The estimated background risk of major birth defects and miscarriage for the indicated population is unknown. All pregnancies have a background risk of birth defect, loss, or other adverse outcomes. In the U.S. general population, the estimated background risk of major birth defects and miscarriage in clinically recognized pregnancies is 2% to 4% and 15% to 20%, respectively.

Clinical Considerations
Disease-Associated Maternal and/or Embryo/Fetal Risk:
Limited data in the form of case reports of anthrax infection in pregnant women indicate that maternal infection is associated with a high risk of maternal, fetal, and neonatal deaths, particularly in the absence of treatment.

Data
Animal Data:
A study was conducted in pregnant, healthy, New Zealand White rabbits administered intravenous obiltoxaximab at dose levels of 16 or 32 mg/kg during organogenesis on Gestation Days 6, 10, 13 and 17. No maternal toxicity or adverse developmental outcomes were observed at the highest tested dose, 32 mg/kg. In those rabbits, mean maternal maximum plasma concentration (Cmax = 1180 mcg/mL) and mean maternal AUCinf (3220 mcg•day/mL) were approximately 3 times and 0.62 times the respective values for Cmax and AUC reported in clinical trial subjects at the maximum recommended adult dose of 16 mg/kg.

Lactation

Risk Summary
There is no information available on the presence of obiltoxaximab in human milk, the effects on the breastfed child, or the effects on milk production. Maternal IgG is known to be present in human milk. Therefore, the development and health benefits of breastfeeding should be considered along with the mother’s clinical need for ANTHIM and any potential adverse effects on the breastfed child from ANTHIM or from the underlying maternal condition.

Pediatric Use

As in adults, the effectiveness of ANTHIM in pediatric patients is based solely on efficacy studies in animal models of inhalational anthrax. As exposure of healthy children to ANTHIM is not ethical, a population PK approach was used to derive intravenous dosing regimens that are predicted to provide pediatric patients with exposure comparable to the observed exposure in adults receiving 16 mg/kg. The dose for pediatric patients is based on weight [see Dosage and Administration ].

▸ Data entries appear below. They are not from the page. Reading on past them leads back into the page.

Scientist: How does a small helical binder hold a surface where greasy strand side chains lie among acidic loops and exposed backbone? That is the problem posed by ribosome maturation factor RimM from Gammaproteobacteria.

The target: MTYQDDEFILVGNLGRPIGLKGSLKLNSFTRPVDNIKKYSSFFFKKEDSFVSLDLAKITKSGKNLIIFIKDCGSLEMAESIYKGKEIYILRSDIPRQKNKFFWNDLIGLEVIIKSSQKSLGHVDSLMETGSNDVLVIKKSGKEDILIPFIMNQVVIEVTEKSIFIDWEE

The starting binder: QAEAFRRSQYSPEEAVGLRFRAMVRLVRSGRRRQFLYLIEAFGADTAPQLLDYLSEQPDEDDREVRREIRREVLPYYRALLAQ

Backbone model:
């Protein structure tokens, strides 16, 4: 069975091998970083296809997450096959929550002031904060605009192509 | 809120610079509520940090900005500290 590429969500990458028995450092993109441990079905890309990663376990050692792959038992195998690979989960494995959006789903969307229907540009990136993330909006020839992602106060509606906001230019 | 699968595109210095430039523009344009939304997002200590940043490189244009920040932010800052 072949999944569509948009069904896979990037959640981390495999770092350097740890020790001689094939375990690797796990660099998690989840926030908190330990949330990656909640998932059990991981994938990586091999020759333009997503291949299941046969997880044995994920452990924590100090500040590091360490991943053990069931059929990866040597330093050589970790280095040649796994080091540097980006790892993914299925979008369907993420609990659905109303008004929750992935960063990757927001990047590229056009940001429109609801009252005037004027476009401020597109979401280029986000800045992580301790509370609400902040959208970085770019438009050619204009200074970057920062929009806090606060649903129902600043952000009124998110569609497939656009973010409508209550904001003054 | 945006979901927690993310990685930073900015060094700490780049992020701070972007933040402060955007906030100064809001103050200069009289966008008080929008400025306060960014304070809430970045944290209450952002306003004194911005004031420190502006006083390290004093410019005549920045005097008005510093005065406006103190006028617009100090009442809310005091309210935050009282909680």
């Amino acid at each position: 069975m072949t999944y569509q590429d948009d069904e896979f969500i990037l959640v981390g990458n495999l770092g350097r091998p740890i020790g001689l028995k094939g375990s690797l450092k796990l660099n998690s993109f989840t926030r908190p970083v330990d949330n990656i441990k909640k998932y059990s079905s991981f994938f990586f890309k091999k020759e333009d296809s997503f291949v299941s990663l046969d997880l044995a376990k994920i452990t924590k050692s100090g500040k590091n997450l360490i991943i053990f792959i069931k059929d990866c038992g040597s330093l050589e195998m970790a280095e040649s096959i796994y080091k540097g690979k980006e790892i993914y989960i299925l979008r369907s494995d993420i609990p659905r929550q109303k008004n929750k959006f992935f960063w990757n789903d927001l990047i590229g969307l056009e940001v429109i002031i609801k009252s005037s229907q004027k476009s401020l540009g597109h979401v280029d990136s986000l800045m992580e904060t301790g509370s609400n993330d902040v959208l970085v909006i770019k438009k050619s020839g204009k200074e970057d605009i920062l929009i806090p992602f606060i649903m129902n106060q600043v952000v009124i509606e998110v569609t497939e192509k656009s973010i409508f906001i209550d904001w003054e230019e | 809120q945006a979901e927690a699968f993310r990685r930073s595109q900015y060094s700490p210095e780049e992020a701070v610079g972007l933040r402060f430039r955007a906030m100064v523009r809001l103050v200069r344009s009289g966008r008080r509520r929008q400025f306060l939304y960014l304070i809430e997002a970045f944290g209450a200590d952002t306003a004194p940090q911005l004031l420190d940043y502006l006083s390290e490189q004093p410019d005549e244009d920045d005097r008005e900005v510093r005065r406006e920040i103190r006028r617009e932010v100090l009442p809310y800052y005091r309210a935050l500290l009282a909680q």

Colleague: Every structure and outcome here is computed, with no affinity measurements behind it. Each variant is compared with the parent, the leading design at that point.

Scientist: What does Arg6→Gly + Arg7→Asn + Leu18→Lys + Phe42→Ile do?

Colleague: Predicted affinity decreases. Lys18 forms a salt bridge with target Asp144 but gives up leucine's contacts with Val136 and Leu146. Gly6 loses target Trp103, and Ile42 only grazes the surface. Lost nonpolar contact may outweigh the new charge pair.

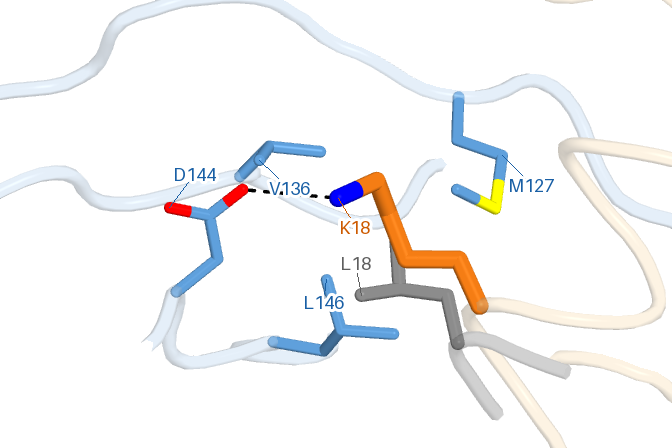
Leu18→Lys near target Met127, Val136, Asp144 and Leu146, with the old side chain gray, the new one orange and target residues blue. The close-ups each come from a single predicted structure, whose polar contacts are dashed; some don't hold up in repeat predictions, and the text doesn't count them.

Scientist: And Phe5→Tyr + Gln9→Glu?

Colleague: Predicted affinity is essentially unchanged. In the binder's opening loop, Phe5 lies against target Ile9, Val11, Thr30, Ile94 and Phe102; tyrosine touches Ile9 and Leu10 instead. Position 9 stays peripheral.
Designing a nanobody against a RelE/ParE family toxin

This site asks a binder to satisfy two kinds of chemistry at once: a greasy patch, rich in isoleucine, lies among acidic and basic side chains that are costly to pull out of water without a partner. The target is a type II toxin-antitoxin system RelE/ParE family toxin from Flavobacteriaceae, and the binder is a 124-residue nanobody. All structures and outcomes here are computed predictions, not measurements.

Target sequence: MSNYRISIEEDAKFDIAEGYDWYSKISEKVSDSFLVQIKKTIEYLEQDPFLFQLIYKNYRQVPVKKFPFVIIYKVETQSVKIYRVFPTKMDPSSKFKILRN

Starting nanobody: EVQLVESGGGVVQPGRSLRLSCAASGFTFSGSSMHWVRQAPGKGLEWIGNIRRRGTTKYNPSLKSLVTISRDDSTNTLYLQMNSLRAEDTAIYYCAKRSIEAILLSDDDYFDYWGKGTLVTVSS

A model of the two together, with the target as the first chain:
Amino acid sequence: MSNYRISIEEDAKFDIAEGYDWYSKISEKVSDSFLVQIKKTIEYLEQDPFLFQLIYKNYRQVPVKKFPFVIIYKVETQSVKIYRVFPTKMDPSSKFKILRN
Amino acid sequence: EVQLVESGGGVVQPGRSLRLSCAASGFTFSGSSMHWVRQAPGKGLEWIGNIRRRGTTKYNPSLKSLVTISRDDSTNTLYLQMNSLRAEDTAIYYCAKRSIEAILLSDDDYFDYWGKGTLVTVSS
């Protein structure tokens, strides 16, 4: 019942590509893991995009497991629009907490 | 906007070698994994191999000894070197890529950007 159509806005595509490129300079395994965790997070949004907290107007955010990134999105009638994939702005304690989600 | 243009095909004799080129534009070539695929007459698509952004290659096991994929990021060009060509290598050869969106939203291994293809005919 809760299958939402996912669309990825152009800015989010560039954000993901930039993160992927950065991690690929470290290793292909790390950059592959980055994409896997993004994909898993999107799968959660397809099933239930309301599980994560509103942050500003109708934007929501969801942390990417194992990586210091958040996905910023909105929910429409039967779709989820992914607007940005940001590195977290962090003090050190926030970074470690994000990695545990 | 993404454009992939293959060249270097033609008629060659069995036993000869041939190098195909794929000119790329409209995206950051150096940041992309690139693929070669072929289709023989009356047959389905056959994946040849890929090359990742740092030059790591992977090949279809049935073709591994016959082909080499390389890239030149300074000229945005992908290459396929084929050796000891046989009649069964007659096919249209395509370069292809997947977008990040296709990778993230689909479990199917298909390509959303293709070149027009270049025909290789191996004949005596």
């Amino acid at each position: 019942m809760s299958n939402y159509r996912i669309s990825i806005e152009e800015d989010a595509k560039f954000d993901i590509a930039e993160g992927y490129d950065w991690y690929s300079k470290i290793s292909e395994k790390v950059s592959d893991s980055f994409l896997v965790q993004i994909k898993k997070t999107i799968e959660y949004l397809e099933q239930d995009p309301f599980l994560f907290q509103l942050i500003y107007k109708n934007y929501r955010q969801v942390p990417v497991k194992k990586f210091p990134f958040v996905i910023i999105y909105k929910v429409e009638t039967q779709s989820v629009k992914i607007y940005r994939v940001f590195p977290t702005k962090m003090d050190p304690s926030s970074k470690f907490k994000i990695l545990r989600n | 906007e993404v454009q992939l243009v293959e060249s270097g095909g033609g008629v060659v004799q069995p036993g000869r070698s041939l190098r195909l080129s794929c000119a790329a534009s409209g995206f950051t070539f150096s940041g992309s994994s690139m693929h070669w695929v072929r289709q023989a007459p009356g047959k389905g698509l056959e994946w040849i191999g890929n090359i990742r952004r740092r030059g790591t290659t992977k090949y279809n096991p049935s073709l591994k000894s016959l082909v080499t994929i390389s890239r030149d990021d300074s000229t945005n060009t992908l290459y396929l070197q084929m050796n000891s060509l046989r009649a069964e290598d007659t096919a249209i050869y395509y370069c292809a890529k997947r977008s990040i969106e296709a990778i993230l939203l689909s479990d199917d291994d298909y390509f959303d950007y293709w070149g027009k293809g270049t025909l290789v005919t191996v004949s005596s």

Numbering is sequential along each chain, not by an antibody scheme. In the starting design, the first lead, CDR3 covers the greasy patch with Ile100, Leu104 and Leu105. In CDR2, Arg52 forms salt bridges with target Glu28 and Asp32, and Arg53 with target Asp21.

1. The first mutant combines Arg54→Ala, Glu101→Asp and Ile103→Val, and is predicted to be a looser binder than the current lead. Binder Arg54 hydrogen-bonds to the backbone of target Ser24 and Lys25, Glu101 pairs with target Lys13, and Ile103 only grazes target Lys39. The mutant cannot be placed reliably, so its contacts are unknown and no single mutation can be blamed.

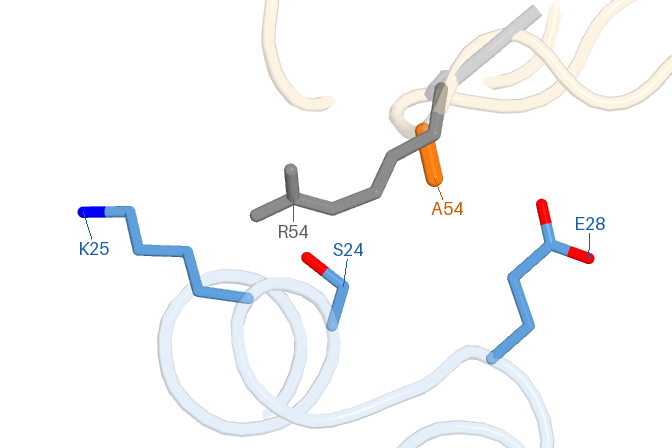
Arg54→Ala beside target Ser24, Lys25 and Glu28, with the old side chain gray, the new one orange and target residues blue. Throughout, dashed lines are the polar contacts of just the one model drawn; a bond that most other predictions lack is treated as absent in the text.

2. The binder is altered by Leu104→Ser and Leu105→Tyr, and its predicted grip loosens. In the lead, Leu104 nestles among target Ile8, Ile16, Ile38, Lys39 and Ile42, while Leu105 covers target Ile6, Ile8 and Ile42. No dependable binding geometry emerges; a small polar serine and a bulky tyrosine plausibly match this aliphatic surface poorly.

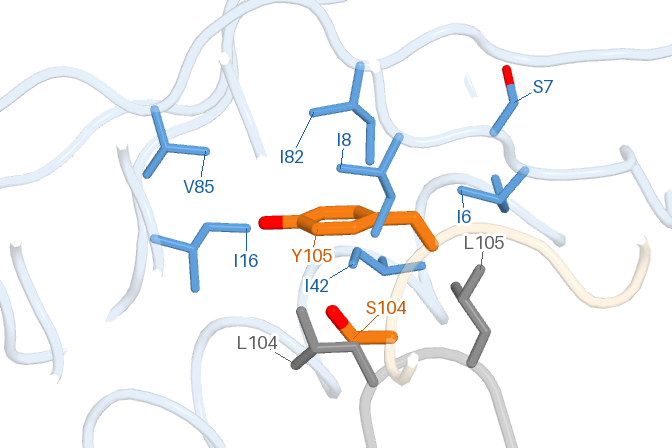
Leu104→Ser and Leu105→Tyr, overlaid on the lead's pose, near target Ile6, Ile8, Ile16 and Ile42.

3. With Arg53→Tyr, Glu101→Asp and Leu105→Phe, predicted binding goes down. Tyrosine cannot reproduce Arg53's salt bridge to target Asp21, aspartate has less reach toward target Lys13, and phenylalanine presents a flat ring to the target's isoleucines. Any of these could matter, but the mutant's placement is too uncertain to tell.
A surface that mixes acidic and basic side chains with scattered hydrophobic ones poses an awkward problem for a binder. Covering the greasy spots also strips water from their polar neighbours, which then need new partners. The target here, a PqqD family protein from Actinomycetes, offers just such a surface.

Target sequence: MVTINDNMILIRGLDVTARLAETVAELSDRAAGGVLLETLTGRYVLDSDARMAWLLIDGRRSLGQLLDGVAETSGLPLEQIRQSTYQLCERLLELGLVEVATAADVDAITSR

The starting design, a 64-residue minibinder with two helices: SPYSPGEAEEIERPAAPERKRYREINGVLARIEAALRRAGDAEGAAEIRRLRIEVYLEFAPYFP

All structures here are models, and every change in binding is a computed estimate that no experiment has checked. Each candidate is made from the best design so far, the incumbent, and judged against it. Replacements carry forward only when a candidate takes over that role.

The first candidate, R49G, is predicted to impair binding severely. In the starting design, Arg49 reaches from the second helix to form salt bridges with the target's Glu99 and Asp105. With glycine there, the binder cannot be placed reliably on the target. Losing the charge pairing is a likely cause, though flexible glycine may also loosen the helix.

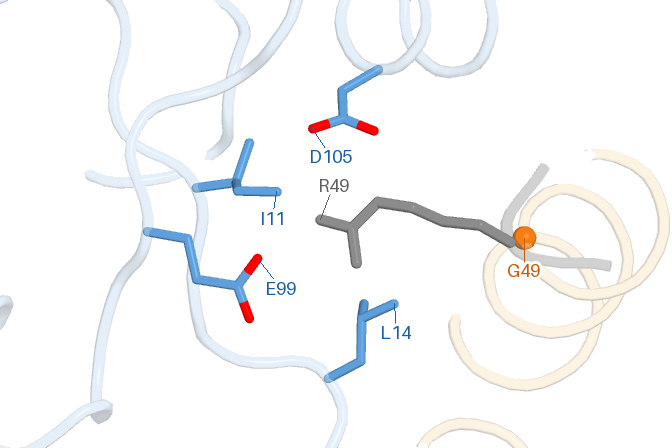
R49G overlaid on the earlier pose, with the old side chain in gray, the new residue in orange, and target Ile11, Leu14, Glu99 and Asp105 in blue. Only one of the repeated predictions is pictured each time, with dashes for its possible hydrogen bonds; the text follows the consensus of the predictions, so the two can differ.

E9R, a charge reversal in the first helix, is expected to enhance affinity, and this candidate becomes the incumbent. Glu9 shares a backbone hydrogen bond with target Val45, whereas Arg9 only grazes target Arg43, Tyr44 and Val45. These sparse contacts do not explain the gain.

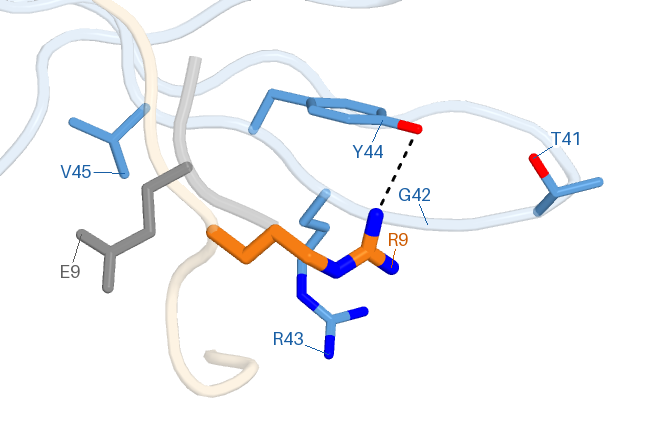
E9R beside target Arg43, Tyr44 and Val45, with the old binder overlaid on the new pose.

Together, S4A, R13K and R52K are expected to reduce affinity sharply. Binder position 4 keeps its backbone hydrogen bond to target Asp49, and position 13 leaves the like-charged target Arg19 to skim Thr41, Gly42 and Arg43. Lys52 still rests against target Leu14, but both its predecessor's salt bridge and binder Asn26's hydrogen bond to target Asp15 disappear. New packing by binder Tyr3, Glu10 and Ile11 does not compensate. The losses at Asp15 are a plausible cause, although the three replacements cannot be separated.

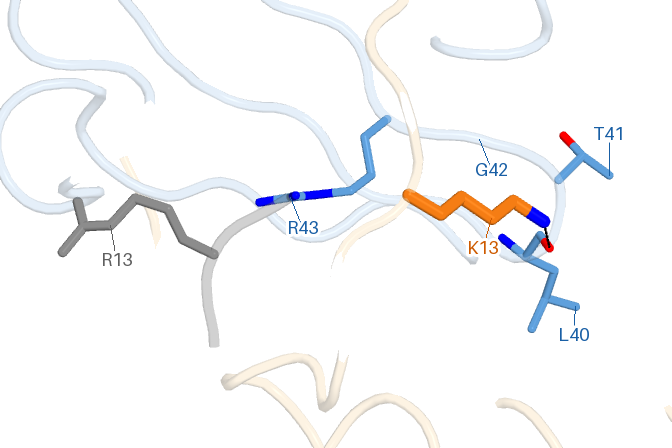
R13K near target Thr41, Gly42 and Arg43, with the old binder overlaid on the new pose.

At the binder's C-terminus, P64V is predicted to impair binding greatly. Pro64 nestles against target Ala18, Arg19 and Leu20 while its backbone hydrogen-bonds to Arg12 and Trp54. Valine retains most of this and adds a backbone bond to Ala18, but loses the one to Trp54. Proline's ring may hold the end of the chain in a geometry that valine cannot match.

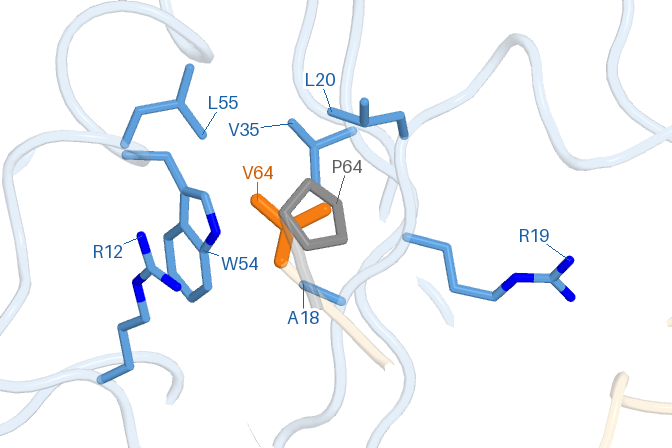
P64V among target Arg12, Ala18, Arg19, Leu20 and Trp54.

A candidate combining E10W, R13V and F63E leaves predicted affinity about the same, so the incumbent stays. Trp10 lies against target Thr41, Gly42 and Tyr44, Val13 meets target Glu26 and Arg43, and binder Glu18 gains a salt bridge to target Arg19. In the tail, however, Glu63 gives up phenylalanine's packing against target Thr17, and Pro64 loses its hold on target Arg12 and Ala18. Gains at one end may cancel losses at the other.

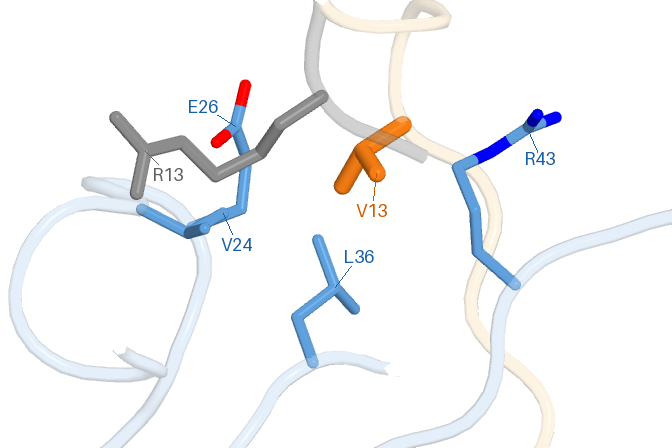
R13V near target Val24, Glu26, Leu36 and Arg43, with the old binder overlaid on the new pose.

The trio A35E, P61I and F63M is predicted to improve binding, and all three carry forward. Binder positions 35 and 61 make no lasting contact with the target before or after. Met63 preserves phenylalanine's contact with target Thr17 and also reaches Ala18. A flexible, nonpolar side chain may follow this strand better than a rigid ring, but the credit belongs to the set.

There have been no studies of safety or PK of ANTHIM in the pediatric population.

Geriatric Use

Clinical studies of ANTHIM did not include sufficient numbers of subjects aged 65 years and over to determine whether they respond differently from younger subjects. Of the 320 subjects in clinical studies of ANTHIM, 9.4% (30/320) were 65 years and over, while 2% (6/320) were 75 years and over. No alteration of dosing is needed for patients ≥65 years of age [see Clinical Pharmacology ].